她看着w,低下了頭,「我想起那晚喝醉酒發生的事情了。」
「哦?」w一隻手搭在沙發扶手上,側着頭撐着下巴盯着她,「所以呢?」
「是你抱我回房間的。」
「嗯。」w點了點頭,低啞磁性的聲音想起,「只是抱了你一下,我想我不需要對你負責吧?」
白鈺渾身一僵,抬起頭,嘴唇顫抖着看着他。
他以為自己說這個是想纏着他,讓他對自己負責嗎?
他把自己當成什麼人了?
白鈺苦笑着輕輕搖頭,神色落寞,「那天晚上喝醉了,我第一次喝醉,說了不該說的話。」
「什麼不該說的話?」
白鈺抿了抿唇,搖頭,「其實也沒有什麼不該說的話,只是……時機不對,場合不對。」
她沒有想過會是在那種情況下對w告白,沒有任何準備的就這樣說出了口。
「雖然喝醉酒那晚上我已經說過了,但是……還是想要再告訴你……」
白鈺盯着w的眼睛,頗為嚴肅地開口:「w,我喜歡你!」
「是真的真的很喜歡你,我知道自己沒有幽幽優秀,也不夠好,但是我會努力讓自己變得更優秀的。」
w撩起眼帘靜靜地看着白鈺,薄唇勾起一個弧度,似笑非笑,「你說這些,和我有關係嗎?」
白鈺僵直着背脊,手心全是汗。
「你喜歡我?和我又有關係嗎?」w微眯緊眸子,低沉的嗓音再次響起。
「我……」
「如果你是想要我一個回答的話,那麼我可以告訴你……」
w笑了一聲,線條完美又凌厲的下巴微抬,眉目俊朗而冷傲,「白鈺,我對你沒感覺,更加不會喜歡你。」
沒感覺,更加不會喜歡她……
短短一句話像是一被匕首一樣深深扎在白鈺的心上,她下意識的後退了一步,臉色煞白。
他說的不是不喜歡,而是不會喜歡,意思就是現在不喜歡她,將來,也不會喜歡上她。
白鈺緊緊地捏着自己的衣角,連手上被燙傷的痛感都忘記了。
她大受打擊的看着w,突然覺得面前這個男人好陌生,和他們以前相處的時候簡直判若兩人。

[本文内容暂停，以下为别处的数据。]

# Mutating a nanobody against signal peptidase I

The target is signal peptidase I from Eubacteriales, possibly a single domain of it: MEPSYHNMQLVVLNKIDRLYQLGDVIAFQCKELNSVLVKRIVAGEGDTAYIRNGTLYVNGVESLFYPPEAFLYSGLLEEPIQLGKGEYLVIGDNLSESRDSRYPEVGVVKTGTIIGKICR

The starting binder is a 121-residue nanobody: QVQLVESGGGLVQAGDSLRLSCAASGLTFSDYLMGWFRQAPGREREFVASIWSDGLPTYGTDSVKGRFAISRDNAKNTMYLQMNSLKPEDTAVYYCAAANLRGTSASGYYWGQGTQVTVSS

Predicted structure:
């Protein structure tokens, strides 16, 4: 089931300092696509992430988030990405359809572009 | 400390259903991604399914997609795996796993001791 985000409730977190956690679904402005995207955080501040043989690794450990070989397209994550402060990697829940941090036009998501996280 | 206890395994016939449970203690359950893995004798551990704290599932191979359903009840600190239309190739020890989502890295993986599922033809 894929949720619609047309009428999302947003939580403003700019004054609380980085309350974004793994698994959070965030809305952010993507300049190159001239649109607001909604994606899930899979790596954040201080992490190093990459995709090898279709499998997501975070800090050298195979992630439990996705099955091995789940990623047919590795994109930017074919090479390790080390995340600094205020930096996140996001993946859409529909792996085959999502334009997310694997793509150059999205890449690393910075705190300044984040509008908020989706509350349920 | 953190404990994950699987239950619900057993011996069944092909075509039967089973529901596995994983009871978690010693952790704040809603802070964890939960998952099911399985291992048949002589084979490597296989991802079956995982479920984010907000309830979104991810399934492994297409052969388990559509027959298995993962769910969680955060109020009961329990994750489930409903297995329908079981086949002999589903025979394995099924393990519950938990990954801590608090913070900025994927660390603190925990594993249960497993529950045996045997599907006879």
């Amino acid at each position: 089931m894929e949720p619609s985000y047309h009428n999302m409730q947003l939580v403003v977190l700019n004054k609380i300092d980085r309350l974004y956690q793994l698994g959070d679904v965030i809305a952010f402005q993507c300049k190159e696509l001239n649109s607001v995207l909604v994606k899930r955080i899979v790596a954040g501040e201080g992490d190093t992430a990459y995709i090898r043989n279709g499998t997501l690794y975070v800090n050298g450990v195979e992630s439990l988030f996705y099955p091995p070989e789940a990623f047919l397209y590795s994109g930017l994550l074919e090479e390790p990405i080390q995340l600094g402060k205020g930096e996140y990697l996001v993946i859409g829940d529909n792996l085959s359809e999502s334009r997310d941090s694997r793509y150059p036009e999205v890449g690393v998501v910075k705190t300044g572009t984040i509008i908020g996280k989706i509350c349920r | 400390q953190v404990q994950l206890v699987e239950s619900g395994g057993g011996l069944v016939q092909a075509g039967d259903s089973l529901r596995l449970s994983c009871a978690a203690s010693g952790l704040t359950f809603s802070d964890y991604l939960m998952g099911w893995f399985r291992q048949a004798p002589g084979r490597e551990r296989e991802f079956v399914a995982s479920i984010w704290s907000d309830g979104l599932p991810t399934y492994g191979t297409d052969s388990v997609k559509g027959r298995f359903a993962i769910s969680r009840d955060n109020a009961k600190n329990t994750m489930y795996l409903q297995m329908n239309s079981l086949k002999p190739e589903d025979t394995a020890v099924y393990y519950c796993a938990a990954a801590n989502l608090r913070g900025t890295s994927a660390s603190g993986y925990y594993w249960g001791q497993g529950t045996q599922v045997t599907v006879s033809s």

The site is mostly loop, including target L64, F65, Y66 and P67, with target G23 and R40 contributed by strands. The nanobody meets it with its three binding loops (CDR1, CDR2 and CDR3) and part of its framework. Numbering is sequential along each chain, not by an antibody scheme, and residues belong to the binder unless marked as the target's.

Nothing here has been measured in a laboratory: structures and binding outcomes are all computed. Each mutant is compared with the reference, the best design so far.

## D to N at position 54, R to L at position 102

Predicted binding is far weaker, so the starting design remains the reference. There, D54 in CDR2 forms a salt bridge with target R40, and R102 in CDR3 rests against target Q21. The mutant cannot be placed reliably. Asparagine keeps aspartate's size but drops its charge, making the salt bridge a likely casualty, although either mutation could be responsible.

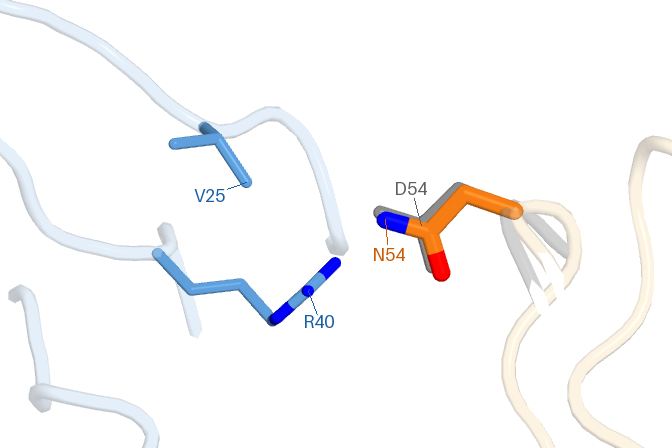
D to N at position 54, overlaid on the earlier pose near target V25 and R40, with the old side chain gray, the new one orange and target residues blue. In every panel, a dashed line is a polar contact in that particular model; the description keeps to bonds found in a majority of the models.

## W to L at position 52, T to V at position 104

她喜歡的人,終究還是不喜歡她,其實他這兩天的態度就已經說明了.
倔強如她,不肯死心,所以今晚又問了一次。
現在問過了,答案也得到了,那是不是就該死心了。
白鈺緩慢的垂下頭,拼命忍住眼眶裏的淚水,哽咽道:「你教我學車,教我金融,你對我好,我還以為……」
「哈。」白鈺的話還沒說完,就聽見w嗤笑了一聲。